* Data under study *
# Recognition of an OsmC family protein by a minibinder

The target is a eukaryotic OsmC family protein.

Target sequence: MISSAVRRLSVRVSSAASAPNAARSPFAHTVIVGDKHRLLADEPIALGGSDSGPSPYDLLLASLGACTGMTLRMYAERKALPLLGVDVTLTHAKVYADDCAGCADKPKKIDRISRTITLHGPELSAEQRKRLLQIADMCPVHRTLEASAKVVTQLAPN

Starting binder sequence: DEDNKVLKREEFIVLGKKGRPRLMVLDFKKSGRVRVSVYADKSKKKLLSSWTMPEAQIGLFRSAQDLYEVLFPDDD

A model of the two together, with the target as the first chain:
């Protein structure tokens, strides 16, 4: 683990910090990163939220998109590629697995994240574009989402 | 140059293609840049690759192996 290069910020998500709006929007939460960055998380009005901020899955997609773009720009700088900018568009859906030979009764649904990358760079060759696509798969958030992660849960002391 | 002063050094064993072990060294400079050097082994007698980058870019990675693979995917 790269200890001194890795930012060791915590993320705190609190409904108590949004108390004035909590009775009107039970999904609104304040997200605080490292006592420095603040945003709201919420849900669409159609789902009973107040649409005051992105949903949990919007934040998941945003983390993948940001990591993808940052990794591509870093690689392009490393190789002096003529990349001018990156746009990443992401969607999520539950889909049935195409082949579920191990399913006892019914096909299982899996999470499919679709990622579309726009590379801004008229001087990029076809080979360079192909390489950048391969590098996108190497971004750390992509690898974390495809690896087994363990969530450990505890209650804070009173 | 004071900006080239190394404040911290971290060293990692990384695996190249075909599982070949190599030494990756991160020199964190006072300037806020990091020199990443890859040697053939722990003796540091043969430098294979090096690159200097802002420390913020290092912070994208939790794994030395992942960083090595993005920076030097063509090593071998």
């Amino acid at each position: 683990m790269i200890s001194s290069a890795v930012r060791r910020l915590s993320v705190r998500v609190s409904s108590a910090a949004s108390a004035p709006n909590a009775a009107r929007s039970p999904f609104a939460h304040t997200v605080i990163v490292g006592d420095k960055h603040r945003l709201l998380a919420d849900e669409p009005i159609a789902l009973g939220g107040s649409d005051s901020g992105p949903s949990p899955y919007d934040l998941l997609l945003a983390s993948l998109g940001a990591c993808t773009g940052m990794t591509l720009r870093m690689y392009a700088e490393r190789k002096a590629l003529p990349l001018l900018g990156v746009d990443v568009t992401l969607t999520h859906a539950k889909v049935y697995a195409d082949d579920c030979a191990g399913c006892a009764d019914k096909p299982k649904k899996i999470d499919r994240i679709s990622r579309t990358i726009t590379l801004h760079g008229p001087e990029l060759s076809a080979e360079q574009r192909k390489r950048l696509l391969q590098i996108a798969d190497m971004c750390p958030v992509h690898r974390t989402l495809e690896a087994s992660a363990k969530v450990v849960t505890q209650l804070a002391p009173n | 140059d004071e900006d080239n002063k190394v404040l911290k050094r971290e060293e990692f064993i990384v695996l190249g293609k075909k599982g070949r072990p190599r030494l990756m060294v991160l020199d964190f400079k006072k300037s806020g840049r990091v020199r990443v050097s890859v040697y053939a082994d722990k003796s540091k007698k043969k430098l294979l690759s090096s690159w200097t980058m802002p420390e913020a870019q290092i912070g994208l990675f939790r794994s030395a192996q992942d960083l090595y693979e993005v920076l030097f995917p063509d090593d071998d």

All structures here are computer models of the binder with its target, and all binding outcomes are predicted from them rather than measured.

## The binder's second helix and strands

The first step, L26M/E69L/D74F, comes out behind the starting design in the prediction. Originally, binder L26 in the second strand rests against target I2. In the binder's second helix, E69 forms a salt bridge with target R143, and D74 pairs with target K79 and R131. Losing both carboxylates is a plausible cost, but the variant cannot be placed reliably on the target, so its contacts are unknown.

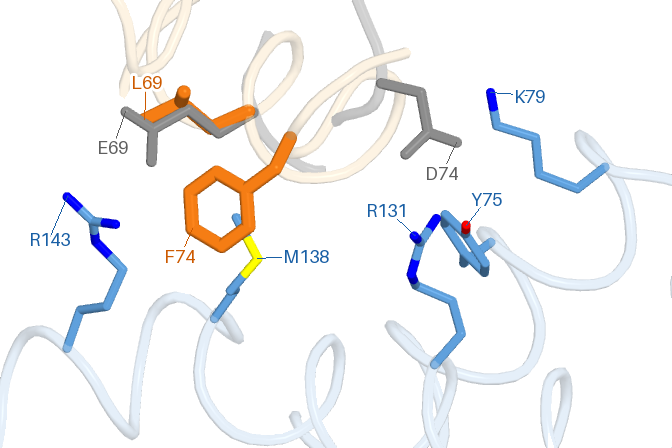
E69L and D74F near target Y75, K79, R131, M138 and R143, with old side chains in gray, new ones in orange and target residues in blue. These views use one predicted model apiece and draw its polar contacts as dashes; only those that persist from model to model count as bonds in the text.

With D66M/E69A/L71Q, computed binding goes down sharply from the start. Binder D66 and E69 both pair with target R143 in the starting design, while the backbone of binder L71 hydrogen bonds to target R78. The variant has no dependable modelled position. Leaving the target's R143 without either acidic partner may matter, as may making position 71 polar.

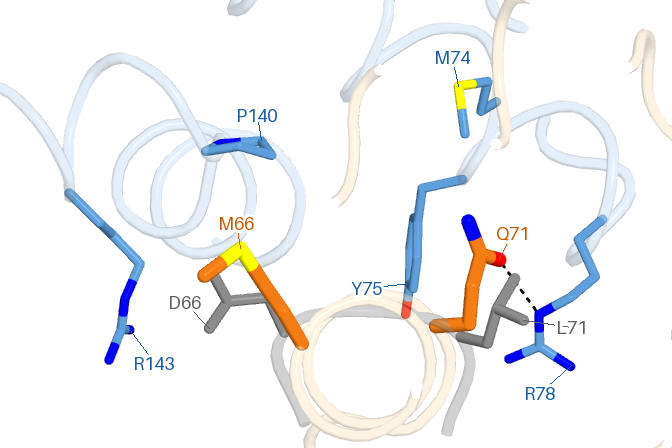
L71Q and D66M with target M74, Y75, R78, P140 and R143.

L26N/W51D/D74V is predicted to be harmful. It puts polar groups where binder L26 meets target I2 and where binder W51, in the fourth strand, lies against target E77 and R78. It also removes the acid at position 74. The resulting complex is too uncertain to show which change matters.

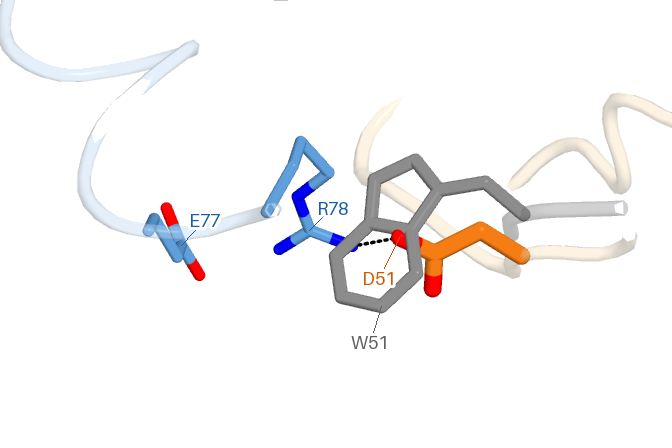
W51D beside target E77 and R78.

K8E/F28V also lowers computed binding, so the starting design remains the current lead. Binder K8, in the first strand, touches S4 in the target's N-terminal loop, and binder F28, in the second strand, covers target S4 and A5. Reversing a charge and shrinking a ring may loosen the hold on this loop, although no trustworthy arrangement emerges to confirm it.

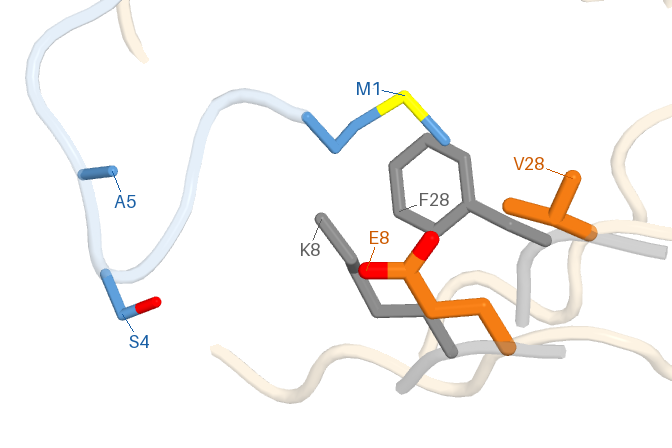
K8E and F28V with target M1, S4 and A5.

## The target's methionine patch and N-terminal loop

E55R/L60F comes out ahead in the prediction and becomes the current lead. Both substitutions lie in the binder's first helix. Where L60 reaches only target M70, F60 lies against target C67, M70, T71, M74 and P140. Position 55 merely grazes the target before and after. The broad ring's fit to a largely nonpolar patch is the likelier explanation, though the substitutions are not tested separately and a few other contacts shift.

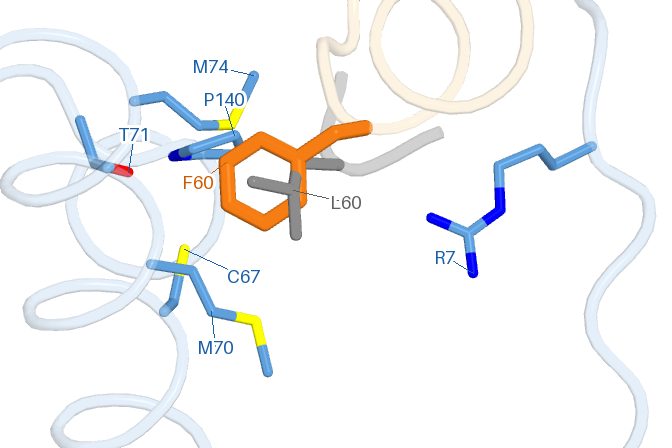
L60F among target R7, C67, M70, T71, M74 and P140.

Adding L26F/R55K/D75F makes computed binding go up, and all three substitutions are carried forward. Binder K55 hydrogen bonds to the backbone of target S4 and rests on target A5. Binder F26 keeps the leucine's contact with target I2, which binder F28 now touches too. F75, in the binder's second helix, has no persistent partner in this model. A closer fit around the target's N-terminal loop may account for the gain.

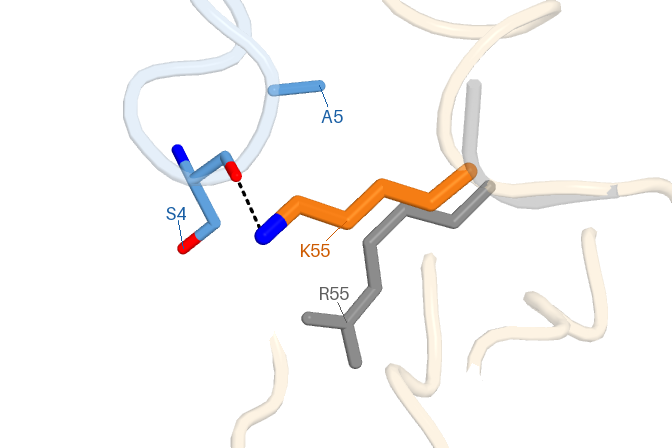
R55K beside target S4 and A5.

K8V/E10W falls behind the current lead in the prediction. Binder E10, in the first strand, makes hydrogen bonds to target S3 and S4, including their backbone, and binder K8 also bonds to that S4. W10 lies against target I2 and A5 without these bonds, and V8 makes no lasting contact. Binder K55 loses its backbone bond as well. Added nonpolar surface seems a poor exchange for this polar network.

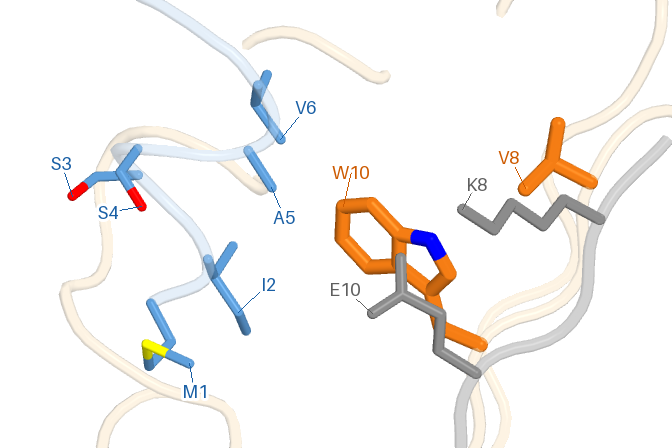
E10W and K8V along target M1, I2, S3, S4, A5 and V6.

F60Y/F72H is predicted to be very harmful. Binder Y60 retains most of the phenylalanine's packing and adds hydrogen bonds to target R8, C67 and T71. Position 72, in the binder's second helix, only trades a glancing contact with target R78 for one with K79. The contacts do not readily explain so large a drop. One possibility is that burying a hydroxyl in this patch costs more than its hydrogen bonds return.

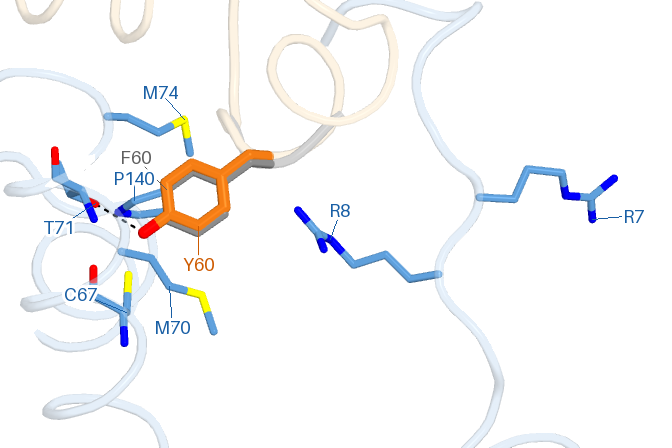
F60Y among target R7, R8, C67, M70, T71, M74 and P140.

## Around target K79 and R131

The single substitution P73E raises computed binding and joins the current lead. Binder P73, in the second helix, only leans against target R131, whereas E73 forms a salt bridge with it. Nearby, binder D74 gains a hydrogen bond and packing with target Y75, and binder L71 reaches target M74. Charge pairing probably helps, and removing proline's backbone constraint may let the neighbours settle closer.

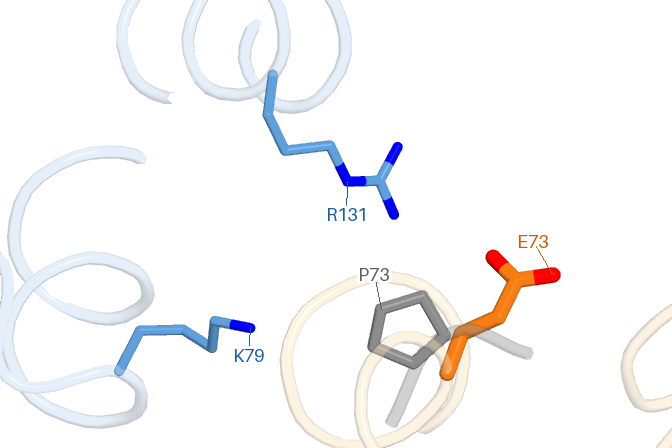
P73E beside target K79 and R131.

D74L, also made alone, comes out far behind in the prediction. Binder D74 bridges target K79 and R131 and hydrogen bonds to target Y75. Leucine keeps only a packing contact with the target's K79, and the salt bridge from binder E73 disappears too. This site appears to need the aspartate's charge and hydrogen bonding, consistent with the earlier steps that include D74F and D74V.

* Work to be completed *
Using the data above, give again exactly the lines starting at the one holding "F60Y/F72H is predicted" and ending at the one holding "## Around target K79 and R131", inclusive, and nothing more. Omit the pictures.

* Response for this exercise *
F60Y/F72H is predicted to be very harmful. Binder Y60 retains most of the phenylalanine's packing and adds hydrogen bonds to target R8, C67 and T71. Position 72, in the binder's second helix, only trades a glancing contact with target R78 for one with K79. The contacts do not readily explain so large a drop. One possibility is that burying a hydroxyl in this patch costs more than its hydrogen bonds return.

F60Y among target R7, R8, C67, M70, T71, M74 and P140.

## Around target K79 and R131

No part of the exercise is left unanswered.